A second reason would mandate dismissal (unlike the foregoing, this second reason would only cause dismissal without prejudice) even if there were no administrative remedy: plaintiff's claim is trivial. Even before passage of the PLRA, the grant of in forma pauperis status was conditioned on the litigation not being frivolous or malicious in order “to discourage the filing of, and waste of judicial and private resources upon, baseless lawsuits that paying litigants generally do not initiate because of the costs of bringing suit.” Deutsch v. United States, 67 F.3d 1080, 1087 (3d Cir. 1995). As the Court of Appeals held, dismissing Deutsch's FTCA claim over a $4.20 property claim, the public simply should not be paying for an indigent litigant to pursue in federal court a claim that the paying litigant is practically barred from pursuing. Id., 67 F.3d at 1092.

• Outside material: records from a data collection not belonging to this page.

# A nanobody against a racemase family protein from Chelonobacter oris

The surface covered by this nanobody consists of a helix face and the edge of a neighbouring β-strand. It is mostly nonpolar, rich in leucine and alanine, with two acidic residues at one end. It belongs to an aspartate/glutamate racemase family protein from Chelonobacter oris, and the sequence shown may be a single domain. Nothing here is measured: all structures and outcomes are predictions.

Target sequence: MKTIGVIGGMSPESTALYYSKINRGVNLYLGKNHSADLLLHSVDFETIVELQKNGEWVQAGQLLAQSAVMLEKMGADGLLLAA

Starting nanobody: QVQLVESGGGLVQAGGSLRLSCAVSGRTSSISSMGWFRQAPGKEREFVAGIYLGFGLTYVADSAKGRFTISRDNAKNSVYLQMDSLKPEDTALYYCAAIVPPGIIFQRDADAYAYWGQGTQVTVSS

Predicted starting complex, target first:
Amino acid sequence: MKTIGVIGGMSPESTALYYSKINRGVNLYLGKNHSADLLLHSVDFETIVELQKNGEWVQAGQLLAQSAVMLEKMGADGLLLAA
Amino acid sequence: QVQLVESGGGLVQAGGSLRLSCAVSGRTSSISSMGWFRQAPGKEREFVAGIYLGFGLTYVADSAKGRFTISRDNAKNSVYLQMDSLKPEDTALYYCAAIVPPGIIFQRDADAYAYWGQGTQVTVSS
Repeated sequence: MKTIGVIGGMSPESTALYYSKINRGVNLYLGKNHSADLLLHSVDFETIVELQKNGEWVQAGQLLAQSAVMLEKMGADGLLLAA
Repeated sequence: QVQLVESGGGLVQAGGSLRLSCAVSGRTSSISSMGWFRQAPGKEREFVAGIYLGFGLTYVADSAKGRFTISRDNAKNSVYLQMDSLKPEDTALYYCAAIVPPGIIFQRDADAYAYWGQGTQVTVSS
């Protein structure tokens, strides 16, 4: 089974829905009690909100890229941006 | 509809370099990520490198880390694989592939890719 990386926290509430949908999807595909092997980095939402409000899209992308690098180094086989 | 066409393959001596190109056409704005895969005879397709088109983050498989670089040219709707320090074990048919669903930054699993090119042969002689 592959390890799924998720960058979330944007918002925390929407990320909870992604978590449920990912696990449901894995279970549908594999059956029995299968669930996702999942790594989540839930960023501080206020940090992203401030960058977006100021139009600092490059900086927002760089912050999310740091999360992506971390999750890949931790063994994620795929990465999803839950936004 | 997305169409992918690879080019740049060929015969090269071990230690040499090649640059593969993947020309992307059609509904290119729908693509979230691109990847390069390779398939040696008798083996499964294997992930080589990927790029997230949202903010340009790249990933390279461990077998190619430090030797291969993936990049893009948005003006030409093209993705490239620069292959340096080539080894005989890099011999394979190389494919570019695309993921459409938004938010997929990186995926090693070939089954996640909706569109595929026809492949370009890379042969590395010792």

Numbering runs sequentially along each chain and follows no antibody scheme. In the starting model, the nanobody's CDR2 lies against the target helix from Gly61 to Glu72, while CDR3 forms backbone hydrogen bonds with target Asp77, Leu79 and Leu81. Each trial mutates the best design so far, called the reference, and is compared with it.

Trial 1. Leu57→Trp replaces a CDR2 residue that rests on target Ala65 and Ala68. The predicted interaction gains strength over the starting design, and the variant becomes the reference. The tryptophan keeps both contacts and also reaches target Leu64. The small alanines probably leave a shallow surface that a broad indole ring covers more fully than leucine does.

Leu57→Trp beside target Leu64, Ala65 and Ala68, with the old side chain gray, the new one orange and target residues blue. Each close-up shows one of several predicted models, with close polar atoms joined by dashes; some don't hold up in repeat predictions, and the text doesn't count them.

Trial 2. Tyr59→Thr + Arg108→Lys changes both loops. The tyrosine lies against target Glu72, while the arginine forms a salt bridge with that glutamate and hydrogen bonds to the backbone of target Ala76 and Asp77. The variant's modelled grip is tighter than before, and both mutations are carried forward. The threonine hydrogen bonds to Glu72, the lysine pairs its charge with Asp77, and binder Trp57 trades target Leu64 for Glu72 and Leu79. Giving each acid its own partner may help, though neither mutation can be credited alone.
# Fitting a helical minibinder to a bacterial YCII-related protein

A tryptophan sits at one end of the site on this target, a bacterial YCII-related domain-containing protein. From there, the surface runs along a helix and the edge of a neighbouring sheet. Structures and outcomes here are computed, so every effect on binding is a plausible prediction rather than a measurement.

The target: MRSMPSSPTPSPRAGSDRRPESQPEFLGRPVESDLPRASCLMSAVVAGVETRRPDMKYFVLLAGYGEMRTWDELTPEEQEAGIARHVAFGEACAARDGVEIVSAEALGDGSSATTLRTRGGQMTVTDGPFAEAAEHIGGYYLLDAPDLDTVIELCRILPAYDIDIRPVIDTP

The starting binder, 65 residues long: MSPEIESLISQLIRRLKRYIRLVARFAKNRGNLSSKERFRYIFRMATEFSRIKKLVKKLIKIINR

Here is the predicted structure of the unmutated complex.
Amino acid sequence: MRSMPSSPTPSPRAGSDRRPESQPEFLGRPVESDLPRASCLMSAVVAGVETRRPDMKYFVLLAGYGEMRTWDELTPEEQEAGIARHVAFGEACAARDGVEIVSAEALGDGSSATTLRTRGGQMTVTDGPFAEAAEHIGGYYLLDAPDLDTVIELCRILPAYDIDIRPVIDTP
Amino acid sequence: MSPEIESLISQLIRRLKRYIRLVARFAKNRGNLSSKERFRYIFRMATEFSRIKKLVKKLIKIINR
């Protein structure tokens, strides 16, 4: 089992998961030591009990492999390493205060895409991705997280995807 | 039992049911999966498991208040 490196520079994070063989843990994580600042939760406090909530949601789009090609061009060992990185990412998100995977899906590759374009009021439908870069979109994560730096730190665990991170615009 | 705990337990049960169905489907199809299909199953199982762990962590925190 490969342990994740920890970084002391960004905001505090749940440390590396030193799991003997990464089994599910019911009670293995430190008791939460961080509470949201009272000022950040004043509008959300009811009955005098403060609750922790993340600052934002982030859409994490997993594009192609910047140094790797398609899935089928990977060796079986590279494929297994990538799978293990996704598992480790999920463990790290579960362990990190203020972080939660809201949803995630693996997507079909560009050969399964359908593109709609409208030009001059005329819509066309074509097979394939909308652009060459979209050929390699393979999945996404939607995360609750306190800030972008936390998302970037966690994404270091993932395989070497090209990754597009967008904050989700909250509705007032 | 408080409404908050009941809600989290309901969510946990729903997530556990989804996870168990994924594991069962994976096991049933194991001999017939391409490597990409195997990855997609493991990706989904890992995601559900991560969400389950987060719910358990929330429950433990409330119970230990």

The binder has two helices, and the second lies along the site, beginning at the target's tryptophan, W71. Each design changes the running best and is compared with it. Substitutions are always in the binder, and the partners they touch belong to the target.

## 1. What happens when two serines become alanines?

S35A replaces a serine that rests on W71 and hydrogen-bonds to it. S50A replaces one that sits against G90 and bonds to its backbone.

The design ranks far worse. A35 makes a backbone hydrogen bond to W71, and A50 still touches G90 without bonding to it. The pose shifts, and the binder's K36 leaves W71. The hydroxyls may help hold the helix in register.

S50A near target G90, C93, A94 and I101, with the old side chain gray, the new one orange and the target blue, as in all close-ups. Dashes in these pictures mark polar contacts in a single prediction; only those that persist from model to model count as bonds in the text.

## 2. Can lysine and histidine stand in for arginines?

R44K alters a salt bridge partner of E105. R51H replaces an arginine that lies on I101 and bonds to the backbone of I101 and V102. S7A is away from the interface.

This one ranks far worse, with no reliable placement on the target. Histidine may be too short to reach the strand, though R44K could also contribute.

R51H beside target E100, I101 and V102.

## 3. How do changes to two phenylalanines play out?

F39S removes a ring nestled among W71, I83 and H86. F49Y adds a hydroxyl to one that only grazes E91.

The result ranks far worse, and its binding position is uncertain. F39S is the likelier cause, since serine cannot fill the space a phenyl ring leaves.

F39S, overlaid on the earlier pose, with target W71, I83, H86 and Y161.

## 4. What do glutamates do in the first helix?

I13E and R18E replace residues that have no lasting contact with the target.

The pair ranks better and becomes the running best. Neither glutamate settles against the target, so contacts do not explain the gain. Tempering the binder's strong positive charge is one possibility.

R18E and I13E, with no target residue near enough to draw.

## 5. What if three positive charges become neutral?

After passage of the PLRA, courts have even more power, not less, to scrutinize the merit of a complaint, and whether any viable claim is de minimis is one among many factors a district court may consider to determine whether a claim is frivolous. Nagy v. FMC Butner, 376 F.3d 252, 257 (4th Cir. 2004)(extrapolating from Deutsch to affirm dismissal of a claim over a lost $25 sweatsuit; complaint not saved by a $4000 punitive damages claim).
No rational litigant would pay $402 upfront, plus service costs and other litigation expenses, to bring a federal lawsuit over a $65 pair of sneakers. The claims that Matthews makes to inflate his damages are claims that are frivolous (i.e., Matthews' claim that he suffered emotional distress over the destruction of the sneakers Matthews intended to be shipped home) or legally meritless (i.e. Matthews' claims for punitive damages and injunctive relief “to prevent this from happening again”). In particular, the PLRA limits relief other than compensatory damages to relief that extends “no further than necessary to correct the violation of the Federal right of a particular plaintiff or plaintiff.” 18 U.S.C.§ 3626(a)(1).
If the PLRA did not exist, ordinary standing principles would prevent Matthews from seeking prospective relief because even a past wrong does not provide standing to seek forward-looking remedies. Unless the plaintiff is “presently suffering or likely to suffer future injury from the defendant's conduct,” a previous injury “does not in itself show a present case or controversy regarding injunctive relief ... if unaccompanied by any continuing, present adverse effects.” Watley v. Pennsylvania, No. 21-2274, 2022 WL 9721966, at *3 (3d Cir. Oct. 17, 2022)(cleaned up, ultimately quoting City of Los Angeles v. Lyons, 461 U.S. 95, 105 and 102 (1983).
Because amendment is futile, the complaint is dismissed without leave to amend. The Clerk shall mark this matter closed.